Collection entries

┌──

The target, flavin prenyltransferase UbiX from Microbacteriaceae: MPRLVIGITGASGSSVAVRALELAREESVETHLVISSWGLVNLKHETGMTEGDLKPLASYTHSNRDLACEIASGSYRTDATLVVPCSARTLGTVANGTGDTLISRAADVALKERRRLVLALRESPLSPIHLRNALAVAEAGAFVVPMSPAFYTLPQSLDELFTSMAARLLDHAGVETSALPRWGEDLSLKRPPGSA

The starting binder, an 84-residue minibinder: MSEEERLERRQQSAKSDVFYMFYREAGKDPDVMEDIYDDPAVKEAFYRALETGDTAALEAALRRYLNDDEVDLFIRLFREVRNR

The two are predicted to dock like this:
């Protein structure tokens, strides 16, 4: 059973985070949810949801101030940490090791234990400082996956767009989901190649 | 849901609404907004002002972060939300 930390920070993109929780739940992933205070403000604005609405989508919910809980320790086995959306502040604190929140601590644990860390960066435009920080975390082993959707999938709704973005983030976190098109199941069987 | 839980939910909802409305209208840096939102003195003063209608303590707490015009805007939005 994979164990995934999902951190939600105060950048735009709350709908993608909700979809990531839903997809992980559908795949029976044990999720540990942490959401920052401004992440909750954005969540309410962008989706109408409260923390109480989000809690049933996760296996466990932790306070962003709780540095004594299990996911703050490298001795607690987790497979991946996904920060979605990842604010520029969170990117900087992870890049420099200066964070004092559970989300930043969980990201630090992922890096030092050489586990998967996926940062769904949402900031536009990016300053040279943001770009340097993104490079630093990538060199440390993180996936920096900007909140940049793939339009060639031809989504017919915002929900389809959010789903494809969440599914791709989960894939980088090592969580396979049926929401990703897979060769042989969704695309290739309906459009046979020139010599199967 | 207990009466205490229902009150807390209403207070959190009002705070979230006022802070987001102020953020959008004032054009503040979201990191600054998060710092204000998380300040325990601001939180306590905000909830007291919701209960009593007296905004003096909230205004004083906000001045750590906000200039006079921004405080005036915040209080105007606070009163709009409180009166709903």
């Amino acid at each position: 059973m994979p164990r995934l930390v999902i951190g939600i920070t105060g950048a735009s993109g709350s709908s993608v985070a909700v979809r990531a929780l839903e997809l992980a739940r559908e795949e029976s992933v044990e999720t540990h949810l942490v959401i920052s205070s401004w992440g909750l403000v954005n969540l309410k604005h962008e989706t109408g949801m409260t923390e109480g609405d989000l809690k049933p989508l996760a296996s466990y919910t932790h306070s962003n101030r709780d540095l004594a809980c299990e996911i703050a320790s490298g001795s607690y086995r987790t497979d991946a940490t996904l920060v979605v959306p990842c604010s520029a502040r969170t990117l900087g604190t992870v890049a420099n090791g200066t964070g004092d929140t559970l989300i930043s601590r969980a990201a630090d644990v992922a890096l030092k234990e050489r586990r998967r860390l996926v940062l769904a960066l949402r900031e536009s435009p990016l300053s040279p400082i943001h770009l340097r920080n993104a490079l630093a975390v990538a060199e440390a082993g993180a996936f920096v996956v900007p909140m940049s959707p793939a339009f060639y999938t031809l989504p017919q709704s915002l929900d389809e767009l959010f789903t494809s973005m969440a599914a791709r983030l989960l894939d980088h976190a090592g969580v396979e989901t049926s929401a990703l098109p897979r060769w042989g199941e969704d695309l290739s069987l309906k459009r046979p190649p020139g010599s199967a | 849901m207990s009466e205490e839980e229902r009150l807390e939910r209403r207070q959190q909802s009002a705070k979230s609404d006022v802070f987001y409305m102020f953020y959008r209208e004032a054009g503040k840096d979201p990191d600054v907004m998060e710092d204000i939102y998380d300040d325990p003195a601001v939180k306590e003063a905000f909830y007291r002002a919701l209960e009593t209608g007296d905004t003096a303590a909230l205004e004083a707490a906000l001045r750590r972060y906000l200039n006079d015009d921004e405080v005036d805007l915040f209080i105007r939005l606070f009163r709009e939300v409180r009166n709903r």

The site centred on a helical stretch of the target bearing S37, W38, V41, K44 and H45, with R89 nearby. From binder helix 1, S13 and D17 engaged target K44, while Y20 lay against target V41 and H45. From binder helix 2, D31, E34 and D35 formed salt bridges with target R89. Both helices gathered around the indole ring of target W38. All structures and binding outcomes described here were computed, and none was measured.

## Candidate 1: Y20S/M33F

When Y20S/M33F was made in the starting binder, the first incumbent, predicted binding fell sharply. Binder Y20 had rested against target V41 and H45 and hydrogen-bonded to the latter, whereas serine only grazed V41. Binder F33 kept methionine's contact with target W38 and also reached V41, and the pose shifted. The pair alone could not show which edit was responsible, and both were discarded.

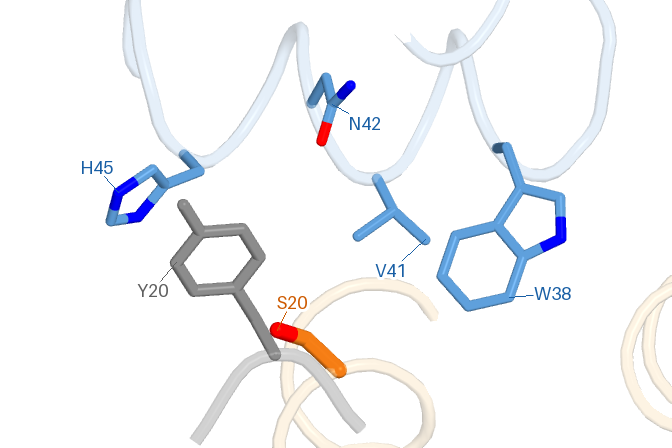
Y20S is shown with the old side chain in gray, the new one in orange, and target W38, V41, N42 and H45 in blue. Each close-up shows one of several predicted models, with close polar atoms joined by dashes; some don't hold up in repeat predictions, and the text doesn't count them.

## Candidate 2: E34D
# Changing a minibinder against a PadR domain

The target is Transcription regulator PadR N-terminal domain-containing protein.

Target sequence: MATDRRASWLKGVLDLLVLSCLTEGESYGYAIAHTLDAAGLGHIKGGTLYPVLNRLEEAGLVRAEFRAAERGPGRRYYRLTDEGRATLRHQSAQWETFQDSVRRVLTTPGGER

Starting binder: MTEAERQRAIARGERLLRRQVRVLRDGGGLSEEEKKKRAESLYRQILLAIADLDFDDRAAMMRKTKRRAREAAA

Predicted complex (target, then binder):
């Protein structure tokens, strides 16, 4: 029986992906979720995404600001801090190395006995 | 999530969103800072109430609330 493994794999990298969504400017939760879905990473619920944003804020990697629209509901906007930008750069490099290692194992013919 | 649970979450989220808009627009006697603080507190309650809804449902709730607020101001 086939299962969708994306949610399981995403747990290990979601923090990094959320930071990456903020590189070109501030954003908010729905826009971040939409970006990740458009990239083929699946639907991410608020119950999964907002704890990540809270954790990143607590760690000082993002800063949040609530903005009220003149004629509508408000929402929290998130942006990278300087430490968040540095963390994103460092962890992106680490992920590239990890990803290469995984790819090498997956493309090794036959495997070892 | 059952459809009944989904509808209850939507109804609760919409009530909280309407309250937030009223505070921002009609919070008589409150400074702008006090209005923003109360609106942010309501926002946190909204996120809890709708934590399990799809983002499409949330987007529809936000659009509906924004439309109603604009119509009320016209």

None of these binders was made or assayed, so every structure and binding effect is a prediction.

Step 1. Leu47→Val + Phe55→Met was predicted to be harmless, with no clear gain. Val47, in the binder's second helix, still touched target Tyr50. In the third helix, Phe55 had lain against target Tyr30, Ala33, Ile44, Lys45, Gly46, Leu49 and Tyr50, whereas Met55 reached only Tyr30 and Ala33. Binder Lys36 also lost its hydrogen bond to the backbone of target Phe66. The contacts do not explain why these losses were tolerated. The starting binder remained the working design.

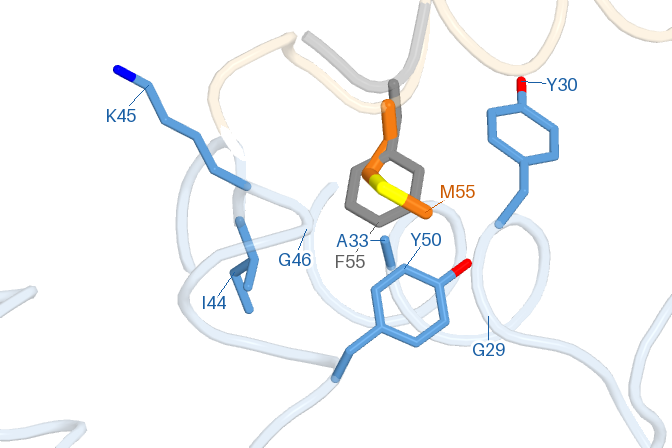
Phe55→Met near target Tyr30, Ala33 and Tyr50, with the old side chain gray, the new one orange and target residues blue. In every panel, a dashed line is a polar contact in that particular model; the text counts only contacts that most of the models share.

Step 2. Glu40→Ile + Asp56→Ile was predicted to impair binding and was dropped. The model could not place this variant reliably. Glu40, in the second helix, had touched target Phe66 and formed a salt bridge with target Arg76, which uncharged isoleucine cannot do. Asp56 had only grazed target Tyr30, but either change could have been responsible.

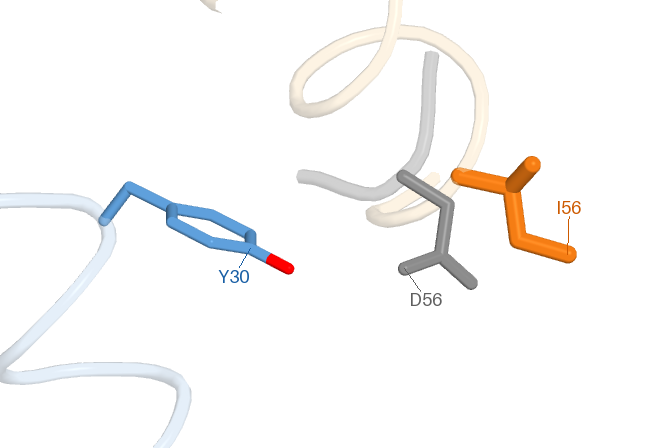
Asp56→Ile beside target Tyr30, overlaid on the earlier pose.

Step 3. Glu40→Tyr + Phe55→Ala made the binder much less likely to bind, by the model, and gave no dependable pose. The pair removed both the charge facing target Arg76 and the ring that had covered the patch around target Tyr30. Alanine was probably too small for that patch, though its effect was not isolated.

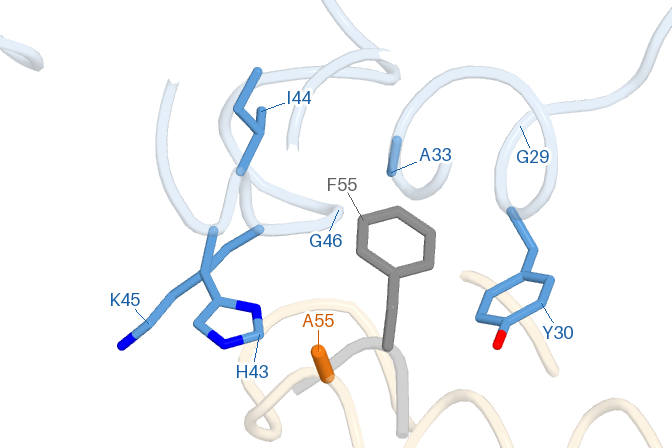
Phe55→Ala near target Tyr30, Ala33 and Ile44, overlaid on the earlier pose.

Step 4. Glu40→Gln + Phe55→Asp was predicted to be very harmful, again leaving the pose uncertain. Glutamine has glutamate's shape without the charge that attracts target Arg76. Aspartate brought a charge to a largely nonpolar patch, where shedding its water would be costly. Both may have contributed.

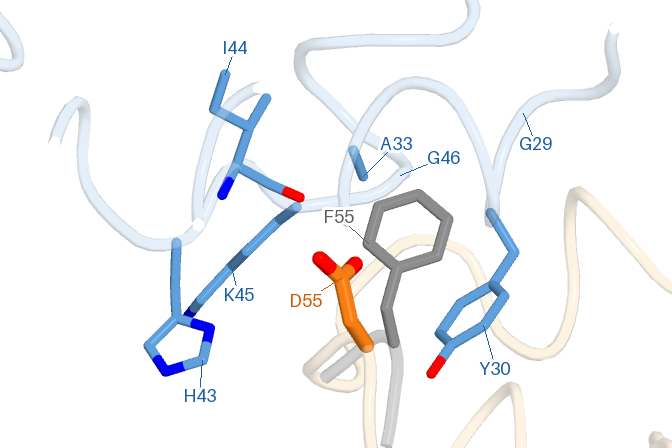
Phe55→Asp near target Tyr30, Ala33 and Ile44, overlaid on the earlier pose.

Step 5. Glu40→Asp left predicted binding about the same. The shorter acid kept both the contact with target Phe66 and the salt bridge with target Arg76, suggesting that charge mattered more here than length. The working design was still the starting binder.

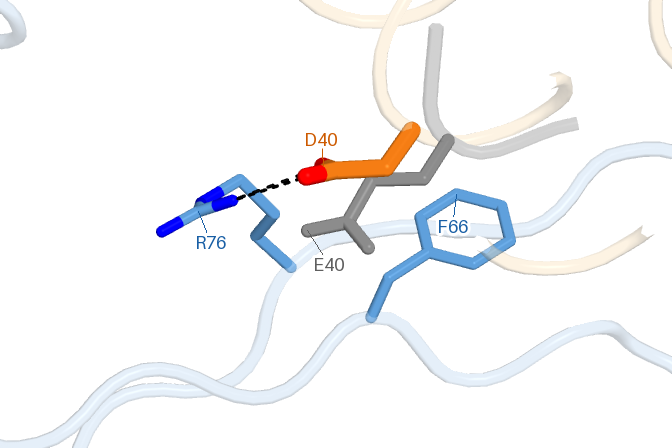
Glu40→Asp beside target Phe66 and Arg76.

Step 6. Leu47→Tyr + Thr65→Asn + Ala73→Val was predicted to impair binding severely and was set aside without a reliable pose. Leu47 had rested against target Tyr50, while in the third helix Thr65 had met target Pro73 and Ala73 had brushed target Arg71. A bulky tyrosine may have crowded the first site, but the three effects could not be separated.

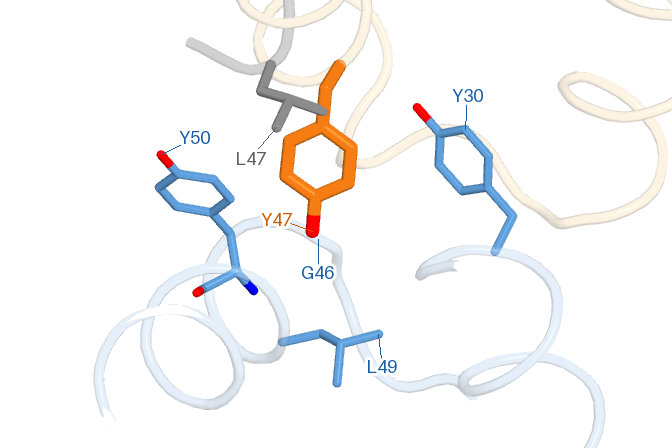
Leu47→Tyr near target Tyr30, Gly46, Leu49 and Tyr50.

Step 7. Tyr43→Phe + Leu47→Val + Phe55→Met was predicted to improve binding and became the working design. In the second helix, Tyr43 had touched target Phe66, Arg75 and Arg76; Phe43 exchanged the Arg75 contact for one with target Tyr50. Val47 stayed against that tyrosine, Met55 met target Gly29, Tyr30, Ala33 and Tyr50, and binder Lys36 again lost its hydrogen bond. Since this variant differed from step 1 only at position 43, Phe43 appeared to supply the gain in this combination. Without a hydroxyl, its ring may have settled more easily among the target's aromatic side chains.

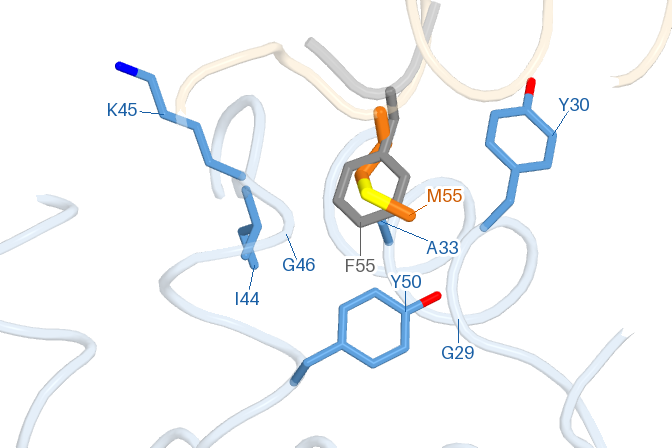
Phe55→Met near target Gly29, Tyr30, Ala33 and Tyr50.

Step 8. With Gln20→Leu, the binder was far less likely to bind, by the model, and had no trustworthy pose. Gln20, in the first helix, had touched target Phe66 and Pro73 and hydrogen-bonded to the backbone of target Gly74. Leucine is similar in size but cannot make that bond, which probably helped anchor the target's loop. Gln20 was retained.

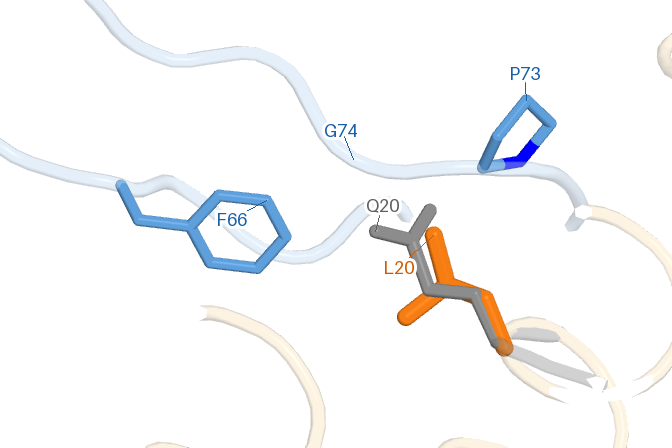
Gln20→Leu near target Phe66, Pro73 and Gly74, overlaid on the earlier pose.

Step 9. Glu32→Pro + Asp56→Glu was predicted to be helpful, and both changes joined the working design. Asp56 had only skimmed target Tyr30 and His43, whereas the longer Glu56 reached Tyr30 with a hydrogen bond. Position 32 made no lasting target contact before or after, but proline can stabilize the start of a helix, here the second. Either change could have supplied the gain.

└──

Retype the lines above exactly as they appear, from the line containing "Step 3. Glu40→Tyr" through the line containing "Phe55→Asp near target", and leave out any pictures.

#### EXPECTED ANSWER
Step 3. Glu40→Tyr + Phe55→Ala made the binder much less likely to bind, by the model, and gave no dependable pose. The pair removed both the charge facing target Arg76 and the ring that had covered the patch around target Tyr30. Alanine was probably too small for that patch, though its effect was not isolated.

Phe55→Ala near target Tyr30, Ala33 and Ile44, overlaid on the earlier pose.

Step 4. Glu40→Gln + Phe55→Asp was predicted to be very harmful, again leaving the pose uncertain. Glutamine has glutamate's shape without the charge that attracts target Arg76. Aspartate brought a charge to a largely nonpolar patch, where shedding its water would be costly. Both may have contributed.

Phe55→Asp near target Tyr30, Ala33 and Ile44, overlaid on the earlier pose.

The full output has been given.